> Records provided:
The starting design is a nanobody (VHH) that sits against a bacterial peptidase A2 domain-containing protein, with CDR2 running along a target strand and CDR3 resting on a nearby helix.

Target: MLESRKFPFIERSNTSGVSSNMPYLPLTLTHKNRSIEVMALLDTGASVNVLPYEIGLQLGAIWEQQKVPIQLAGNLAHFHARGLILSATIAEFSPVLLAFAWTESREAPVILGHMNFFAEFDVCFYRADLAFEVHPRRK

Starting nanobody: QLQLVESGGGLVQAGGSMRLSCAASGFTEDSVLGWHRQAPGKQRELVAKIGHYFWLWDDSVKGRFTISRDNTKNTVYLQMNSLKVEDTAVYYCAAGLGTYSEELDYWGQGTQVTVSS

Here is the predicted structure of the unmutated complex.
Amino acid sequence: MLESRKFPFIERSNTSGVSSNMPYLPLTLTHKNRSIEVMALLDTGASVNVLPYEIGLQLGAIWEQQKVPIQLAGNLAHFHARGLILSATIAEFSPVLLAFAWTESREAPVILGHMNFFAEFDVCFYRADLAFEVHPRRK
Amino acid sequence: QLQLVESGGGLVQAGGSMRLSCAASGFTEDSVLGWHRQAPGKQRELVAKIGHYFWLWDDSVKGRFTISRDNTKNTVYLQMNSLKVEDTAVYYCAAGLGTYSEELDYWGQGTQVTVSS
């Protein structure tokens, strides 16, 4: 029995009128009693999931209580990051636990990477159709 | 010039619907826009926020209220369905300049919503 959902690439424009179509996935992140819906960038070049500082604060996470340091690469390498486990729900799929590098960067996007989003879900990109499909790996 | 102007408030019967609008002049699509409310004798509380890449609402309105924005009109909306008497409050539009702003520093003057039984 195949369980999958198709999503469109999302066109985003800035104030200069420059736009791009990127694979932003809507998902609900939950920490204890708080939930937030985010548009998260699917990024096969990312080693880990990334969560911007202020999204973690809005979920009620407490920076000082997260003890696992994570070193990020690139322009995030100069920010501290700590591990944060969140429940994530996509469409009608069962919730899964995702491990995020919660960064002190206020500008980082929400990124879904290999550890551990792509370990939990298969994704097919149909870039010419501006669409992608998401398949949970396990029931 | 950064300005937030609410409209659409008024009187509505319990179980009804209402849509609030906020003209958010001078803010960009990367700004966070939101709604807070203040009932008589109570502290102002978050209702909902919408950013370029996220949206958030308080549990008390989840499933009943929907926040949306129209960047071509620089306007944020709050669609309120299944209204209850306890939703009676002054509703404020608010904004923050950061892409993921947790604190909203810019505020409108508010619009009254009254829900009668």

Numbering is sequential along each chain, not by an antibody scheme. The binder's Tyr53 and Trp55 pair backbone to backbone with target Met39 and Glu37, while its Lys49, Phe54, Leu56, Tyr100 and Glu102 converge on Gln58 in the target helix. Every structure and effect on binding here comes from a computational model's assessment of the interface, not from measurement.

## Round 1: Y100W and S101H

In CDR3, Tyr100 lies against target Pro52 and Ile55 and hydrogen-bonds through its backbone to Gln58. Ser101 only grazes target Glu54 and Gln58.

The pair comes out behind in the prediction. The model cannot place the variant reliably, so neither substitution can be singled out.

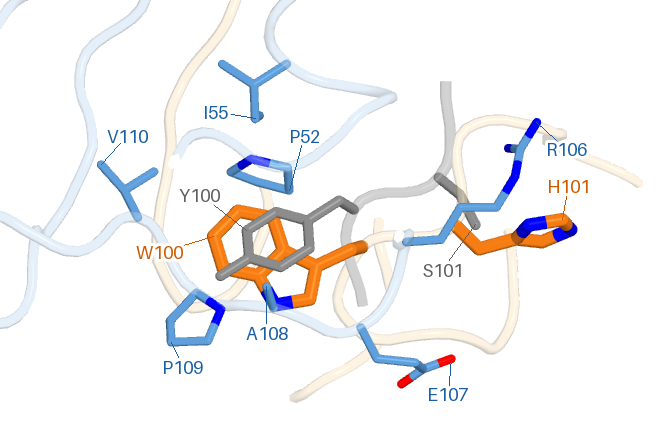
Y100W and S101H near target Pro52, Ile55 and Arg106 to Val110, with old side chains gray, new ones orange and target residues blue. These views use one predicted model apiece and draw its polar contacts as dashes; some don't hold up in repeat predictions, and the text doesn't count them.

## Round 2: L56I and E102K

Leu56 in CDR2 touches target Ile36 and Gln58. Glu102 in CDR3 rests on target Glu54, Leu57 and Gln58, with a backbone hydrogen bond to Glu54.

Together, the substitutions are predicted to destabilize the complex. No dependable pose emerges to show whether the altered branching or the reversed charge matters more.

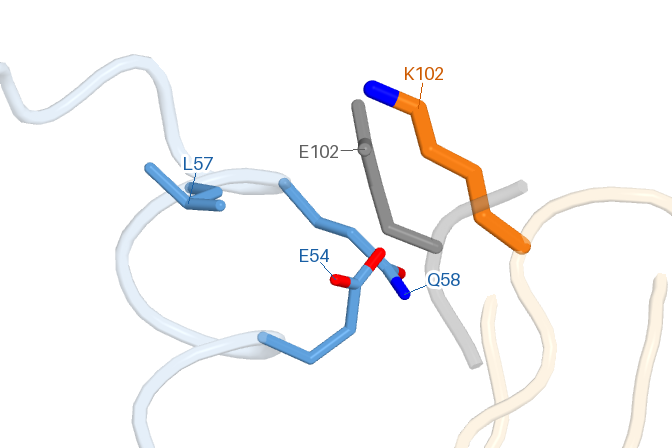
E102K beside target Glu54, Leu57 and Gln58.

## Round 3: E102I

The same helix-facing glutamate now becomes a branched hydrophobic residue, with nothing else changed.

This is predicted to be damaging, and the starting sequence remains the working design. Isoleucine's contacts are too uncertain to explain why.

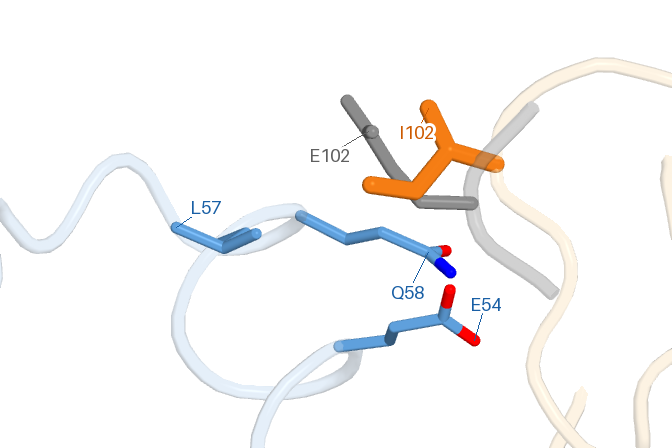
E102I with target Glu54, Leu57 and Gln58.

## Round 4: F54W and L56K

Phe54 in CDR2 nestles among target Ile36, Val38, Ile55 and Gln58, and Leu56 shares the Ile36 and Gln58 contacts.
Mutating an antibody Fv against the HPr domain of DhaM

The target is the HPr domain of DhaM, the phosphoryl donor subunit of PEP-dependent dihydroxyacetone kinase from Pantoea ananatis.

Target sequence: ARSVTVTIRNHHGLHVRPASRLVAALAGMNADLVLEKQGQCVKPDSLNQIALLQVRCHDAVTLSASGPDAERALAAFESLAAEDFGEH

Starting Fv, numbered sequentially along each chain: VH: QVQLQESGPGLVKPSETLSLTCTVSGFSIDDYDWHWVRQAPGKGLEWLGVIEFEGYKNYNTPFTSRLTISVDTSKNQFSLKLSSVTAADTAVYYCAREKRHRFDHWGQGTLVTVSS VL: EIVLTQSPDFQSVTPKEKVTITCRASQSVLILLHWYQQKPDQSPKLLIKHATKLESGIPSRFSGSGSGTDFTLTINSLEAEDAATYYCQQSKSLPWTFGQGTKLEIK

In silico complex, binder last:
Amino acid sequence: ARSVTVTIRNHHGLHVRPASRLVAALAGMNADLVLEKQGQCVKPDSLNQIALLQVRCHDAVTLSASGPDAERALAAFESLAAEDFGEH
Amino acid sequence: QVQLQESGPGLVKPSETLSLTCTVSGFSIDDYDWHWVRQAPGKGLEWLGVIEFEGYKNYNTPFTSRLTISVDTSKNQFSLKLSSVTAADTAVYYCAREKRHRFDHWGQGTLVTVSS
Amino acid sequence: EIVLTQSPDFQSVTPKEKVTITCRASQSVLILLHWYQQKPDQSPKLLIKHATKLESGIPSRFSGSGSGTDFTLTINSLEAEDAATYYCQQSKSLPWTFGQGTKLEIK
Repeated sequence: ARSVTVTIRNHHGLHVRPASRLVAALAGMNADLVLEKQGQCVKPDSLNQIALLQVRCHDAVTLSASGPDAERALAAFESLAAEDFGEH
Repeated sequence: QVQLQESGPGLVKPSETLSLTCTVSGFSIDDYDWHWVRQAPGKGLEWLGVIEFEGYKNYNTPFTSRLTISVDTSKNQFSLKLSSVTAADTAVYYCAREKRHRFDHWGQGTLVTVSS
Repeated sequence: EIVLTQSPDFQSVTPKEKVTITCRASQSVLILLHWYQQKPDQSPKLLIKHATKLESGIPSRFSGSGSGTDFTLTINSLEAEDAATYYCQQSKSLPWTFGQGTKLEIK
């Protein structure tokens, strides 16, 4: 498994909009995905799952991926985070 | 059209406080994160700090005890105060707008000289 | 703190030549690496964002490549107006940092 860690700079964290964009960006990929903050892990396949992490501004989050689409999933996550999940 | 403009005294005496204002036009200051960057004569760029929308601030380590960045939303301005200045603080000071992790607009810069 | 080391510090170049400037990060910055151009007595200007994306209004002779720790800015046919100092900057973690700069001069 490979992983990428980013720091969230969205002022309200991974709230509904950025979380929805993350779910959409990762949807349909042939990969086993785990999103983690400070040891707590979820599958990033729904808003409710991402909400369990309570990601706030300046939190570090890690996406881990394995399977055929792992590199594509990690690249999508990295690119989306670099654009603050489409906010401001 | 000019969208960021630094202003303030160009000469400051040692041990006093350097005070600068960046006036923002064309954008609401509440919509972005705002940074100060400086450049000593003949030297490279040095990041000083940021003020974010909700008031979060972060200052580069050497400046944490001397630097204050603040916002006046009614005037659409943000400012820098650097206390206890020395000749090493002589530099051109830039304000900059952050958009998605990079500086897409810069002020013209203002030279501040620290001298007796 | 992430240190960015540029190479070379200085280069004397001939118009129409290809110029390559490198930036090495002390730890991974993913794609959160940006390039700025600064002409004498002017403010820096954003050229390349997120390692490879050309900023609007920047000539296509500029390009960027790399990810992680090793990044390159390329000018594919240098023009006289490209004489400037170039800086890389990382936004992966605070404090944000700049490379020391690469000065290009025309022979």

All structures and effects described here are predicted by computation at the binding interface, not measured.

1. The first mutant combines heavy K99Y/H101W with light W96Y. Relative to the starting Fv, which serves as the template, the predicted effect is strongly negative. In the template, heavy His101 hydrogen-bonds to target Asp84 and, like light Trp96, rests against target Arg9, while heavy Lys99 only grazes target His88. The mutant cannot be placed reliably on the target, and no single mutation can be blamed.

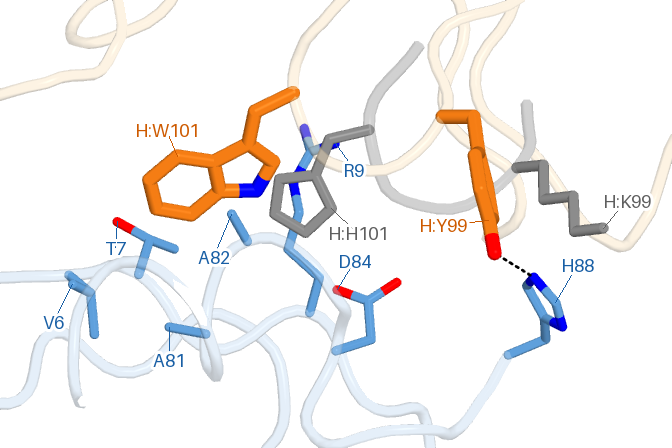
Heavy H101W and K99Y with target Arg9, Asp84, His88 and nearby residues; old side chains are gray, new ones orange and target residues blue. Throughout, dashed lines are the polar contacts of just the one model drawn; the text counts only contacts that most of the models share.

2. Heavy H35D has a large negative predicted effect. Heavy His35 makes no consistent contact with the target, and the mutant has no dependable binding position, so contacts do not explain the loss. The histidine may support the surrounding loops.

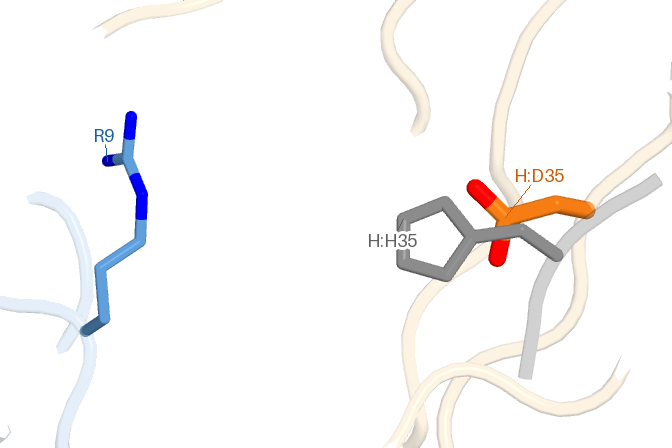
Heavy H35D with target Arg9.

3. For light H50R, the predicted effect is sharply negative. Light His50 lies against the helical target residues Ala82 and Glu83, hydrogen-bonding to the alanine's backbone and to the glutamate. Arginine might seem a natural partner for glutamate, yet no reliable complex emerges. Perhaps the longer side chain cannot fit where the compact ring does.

> Brief: What lines in the listing above hold the string "text"? List them.

> Reply to the exercise:
Y100W and S101H near target Pro52, Ile55 and Arg106 to Val110, with old side chains gray, new ones orange and target residues blue. These views use one predicted model apiece and draw its polar contacts as dashes; some don't hold up in repeat predictions, and the text doesn't count them.
Heavy H101W and K99Y with target Arg9, Asp84, His88 and nearby residues; old side chains are gray, new ones orange and target residues blue. Throughout, dashed lines are the polar contacts of just the one model drawn; the text counts only contacts that most of the models share.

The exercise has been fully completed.